Fourth, we must strengthen the resilience of digital payments – making the existing elevators safer. Oversight should ensure that critical infrastructures and providers maintain robust contingency plans, redundancy and strong cyber security. We should promote a diversity of payment options so that no single provider or technology becomes a single point of failure.
And we should foster offline‑capable solutions that can operate, at least for a time, without continuous connectivity. Failures can propagate quickly across borders; coordination and realistic stress testing are therefore essential. In this way, we reduce dependence on any one channel – including cash – while recognising cash as a unique resilience asset.
Fifth, we should provide a clear strategic framework for the future of cash and payments.

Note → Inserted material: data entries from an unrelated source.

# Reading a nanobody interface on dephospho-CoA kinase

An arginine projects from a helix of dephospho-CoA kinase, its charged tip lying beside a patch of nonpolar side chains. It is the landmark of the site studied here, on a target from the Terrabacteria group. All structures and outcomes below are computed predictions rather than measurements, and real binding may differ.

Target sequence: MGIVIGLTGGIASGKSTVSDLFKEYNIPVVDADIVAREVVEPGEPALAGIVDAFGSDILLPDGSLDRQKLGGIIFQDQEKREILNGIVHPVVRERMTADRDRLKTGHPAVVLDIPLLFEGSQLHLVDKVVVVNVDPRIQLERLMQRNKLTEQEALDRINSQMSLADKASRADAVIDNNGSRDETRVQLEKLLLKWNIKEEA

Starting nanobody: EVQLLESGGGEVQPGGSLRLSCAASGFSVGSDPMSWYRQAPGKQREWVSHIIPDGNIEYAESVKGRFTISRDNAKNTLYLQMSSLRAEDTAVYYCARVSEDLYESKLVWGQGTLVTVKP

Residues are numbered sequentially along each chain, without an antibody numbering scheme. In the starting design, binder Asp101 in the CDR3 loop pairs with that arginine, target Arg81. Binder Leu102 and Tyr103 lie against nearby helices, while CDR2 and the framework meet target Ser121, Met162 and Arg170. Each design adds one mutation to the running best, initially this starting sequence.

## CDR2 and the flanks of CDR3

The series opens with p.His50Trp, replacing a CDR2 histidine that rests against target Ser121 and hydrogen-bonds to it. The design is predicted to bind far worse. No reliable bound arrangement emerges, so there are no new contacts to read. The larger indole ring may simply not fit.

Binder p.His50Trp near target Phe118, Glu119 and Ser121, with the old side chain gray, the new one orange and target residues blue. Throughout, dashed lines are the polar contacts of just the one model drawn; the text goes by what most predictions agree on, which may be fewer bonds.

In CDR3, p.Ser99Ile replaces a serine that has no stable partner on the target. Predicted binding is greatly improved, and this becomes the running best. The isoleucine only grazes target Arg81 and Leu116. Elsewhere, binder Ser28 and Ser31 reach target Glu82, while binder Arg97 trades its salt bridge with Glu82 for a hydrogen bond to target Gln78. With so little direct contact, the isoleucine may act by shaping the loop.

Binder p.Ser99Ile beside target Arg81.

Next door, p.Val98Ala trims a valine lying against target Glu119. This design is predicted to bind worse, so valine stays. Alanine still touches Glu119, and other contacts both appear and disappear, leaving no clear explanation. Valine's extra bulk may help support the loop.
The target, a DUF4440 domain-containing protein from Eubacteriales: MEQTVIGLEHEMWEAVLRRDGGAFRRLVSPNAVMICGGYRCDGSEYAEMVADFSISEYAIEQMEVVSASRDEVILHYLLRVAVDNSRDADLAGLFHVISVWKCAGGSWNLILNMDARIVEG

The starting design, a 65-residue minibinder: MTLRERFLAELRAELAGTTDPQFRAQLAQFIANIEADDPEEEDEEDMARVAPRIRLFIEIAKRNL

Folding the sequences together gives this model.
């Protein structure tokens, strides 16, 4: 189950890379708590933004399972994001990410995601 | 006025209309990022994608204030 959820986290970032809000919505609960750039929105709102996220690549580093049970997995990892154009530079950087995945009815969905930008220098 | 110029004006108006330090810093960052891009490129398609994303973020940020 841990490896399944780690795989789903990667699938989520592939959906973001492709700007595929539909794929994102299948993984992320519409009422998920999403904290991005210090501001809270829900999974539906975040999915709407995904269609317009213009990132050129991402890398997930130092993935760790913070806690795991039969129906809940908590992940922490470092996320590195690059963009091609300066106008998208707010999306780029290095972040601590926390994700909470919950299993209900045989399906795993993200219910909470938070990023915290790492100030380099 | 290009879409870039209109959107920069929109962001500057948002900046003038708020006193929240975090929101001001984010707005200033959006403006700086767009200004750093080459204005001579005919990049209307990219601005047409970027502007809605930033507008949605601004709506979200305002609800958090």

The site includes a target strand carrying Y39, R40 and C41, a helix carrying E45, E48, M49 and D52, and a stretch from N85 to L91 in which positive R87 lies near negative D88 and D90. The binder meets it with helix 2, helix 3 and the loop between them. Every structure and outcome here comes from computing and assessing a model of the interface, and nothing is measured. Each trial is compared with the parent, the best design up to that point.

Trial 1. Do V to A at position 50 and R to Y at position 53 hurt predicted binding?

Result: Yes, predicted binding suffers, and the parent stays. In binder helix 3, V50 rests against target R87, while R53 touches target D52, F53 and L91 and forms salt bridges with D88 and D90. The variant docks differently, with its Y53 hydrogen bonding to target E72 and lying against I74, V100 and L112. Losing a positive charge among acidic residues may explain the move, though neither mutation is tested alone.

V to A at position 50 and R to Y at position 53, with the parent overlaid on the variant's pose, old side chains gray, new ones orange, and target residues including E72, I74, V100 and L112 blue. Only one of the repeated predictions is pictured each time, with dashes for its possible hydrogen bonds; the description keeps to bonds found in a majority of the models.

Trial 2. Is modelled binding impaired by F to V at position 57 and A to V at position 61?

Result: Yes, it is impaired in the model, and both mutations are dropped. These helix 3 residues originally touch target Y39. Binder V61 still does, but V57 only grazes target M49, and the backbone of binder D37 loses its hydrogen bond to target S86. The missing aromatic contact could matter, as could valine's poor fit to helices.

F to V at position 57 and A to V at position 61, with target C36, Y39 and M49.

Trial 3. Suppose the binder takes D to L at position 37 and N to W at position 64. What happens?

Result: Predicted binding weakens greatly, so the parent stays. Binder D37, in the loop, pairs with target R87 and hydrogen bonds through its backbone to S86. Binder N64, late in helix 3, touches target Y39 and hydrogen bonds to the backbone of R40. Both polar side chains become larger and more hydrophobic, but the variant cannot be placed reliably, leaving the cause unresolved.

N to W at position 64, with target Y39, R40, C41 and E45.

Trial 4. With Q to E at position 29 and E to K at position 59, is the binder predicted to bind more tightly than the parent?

Uncertainty about the long‑term role of cash accelerates the downward spiral: if banks and merchants assume cash will soon disappear, they underinvest and the prediction fulfils itself.
Central banks can counter this by articulating a long‑term vision: cash will remain available and usable, and digital payments will be promoted, but not at the expense of inclusion and resilience. We should engage stakeholders through consultations, working groups and public communication to build a shared understanding of objectives and trade‑offs.
In Germany, the National Cash Forum brings together all key actors in the cash cycle. It provides a permanent platform for dialogue between the central bank, credit institutions, cash-in-transit companies, retailers and other stakeholders to address operational risks, costs and future challenges. Together, we signal clearly: cash remains an important part of our payment landscape.
Finally, our instruments – regulation, operations and communication – must be aligned with that strategy. Central banks should not be passive observers of the evolving cash landscape. We must actively steward a payment ecosystem that is efficient, inclusive and resilient.
This is the spirit of theEU’s Legal Tender of Cash Regulation: strengthening cash’s role as legal tender and taking concrete measures to safeguard access and acceptance. The regulation ensures that citizens have the right to pay with cash wherever they go, and safeguards its broad acceptance by businesses and public authorities. By doing so, it protects the freedom of choice in payments and upholds financial inclusion for all members of society.